▶ BRIEF: Within the material below, locate the line with "Result: It lowers" and the line with "Does VL N97L", then return those two lines and all lines between them, exactly as written.

▶ INFORMATION GIVEN:
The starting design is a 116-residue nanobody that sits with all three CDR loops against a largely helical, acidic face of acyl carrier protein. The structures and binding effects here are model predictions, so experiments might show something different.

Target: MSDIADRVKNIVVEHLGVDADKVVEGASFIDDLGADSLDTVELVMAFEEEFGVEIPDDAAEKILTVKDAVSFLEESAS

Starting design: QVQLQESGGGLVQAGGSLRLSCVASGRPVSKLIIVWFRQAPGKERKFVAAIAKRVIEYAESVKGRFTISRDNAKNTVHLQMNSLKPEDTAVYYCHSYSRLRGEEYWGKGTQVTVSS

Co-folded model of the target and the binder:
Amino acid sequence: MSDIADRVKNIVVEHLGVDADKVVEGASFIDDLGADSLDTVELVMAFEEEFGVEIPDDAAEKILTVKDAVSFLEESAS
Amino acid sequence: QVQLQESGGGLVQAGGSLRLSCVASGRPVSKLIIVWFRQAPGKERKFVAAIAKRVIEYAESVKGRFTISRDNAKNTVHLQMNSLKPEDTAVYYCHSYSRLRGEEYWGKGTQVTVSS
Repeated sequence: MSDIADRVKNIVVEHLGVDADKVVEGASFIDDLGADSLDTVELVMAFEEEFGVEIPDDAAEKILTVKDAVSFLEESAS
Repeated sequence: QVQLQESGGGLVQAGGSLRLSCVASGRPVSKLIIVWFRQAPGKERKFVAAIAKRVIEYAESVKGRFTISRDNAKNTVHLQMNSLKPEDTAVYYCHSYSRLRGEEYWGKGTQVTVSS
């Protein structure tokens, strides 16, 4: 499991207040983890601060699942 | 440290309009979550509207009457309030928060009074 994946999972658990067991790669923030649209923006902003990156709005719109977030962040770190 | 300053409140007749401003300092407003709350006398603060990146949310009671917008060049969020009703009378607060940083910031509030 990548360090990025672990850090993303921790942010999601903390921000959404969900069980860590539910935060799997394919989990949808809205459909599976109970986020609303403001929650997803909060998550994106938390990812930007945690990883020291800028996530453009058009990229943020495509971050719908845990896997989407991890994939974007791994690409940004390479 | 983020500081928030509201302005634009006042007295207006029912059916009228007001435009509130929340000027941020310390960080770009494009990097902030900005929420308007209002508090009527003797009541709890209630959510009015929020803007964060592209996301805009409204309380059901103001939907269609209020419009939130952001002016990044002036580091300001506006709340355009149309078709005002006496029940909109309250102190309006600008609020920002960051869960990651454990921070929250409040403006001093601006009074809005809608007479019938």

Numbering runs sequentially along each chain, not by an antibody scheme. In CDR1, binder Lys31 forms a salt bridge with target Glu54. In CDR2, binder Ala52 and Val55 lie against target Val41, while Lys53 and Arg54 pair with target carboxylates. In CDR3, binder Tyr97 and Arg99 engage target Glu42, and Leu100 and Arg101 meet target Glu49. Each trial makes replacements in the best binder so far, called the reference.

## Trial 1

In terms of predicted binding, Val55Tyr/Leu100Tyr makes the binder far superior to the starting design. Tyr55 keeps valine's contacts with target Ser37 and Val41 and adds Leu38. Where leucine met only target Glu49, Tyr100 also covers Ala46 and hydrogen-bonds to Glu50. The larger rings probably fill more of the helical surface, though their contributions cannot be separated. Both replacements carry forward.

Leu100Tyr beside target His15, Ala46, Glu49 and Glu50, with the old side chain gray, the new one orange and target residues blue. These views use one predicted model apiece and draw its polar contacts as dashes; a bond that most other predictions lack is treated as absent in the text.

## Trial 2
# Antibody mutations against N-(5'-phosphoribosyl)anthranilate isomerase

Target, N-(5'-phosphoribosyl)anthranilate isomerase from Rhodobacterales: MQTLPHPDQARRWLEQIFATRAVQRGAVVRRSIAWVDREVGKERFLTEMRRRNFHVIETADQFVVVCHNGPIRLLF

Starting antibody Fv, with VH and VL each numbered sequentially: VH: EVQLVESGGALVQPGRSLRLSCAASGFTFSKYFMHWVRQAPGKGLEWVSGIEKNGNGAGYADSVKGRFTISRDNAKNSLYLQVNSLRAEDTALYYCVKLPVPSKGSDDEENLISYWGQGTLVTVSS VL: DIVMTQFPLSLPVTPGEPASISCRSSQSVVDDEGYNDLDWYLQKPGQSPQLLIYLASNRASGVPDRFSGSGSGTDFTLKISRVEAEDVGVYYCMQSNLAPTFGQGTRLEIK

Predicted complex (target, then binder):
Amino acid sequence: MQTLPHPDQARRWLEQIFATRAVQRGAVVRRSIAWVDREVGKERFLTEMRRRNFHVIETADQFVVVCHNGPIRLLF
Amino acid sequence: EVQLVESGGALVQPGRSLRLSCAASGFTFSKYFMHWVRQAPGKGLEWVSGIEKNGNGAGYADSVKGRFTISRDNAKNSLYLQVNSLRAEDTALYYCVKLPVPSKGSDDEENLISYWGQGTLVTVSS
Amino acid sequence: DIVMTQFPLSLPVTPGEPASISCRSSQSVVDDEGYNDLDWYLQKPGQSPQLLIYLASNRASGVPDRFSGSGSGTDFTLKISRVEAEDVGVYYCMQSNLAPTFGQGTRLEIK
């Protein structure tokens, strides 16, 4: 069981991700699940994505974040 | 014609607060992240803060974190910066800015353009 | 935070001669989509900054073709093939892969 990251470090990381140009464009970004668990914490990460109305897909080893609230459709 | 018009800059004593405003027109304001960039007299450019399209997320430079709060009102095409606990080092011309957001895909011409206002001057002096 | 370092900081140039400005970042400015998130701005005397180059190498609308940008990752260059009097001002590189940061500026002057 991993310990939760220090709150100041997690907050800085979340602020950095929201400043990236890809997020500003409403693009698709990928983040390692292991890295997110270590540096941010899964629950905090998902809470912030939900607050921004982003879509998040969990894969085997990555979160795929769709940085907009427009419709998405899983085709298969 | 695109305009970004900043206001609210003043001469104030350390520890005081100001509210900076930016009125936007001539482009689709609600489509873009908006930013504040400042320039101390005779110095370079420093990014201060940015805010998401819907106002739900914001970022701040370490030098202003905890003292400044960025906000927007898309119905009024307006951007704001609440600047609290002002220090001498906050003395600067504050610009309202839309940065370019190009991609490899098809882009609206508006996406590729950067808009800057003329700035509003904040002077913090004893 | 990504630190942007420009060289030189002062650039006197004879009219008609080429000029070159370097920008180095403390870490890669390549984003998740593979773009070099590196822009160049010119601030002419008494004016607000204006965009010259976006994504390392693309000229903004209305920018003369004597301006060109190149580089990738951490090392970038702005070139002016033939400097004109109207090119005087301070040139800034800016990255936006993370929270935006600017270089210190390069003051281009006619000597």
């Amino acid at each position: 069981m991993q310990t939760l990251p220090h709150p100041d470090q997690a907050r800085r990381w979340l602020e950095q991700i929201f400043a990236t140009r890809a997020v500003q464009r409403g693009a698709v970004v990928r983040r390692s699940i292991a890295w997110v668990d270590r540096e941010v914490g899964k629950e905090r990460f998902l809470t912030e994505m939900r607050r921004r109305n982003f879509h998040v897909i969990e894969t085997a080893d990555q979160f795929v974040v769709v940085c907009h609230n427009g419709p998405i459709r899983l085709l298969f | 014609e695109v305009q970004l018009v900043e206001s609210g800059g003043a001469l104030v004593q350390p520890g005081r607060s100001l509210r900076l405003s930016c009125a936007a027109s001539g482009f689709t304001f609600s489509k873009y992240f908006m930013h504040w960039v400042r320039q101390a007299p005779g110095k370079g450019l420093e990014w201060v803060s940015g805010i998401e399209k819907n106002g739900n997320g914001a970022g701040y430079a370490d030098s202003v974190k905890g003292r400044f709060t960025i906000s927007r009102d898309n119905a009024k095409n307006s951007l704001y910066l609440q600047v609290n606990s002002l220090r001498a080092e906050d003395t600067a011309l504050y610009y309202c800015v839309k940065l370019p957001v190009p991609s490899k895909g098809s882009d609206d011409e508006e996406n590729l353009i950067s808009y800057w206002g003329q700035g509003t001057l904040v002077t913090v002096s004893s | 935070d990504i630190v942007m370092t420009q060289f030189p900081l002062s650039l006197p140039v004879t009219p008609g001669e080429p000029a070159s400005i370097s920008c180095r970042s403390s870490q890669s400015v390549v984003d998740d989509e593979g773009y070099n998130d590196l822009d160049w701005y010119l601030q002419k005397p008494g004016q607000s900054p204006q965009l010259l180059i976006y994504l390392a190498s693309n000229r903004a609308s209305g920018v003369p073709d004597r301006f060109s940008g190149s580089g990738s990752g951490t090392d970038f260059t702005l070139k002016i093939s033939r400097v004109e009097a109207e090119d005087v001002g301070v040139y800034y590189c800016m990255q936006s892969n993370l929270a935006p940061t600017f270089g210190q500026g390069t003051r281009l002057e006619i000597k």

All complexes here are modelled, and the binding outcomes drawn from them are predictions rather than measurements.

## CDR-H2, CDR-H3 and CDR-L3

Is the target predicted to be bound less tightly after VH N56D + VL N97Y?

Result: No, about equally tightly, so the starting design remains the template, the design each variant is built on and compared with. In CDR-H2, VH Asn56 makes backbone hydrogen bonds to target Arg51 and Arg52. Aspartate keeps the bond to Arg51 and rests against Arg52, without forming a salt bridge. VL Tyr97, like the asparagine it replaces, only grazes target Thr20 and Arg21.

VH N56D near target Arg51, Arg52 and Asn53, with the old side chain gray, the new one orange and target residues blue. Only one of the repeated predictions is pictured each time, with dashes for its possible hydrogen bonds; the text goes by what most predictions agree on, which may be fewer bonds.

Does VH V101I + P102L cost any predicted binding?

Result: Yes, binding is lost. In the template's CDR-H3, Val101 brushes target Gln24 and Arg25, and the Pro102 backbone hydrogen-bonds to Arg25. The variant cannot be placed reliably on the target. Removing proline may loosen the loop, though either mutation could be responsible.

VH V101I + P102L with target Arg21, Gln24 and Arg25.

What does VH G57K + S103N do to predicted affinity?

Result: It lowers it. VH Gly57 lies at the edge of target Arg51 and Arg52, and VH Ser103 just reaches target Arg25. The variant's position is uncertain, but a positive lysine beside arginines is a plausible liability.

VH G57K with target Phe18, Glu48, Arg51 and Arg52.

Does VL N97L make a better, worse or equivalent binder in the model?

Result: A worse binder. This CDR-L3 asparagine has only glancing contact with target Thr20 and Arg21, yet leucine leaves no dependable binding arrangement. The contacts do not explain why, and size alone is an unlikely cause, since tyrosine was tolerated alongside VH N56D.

▶ ANSWER:
Result: It lowers it. VH Gly57 lies at the edge of target Arg51 and Arg52, and VH Ser103 just reaches target Arg25. The variant's position is uncertain, but a positive lysine beside arginines is a plausible liability.

VH G57K with target Phe18, Glu48, Arg51 and Arg52.

Does VL N97L make a better, worse or equivalent binder in the model?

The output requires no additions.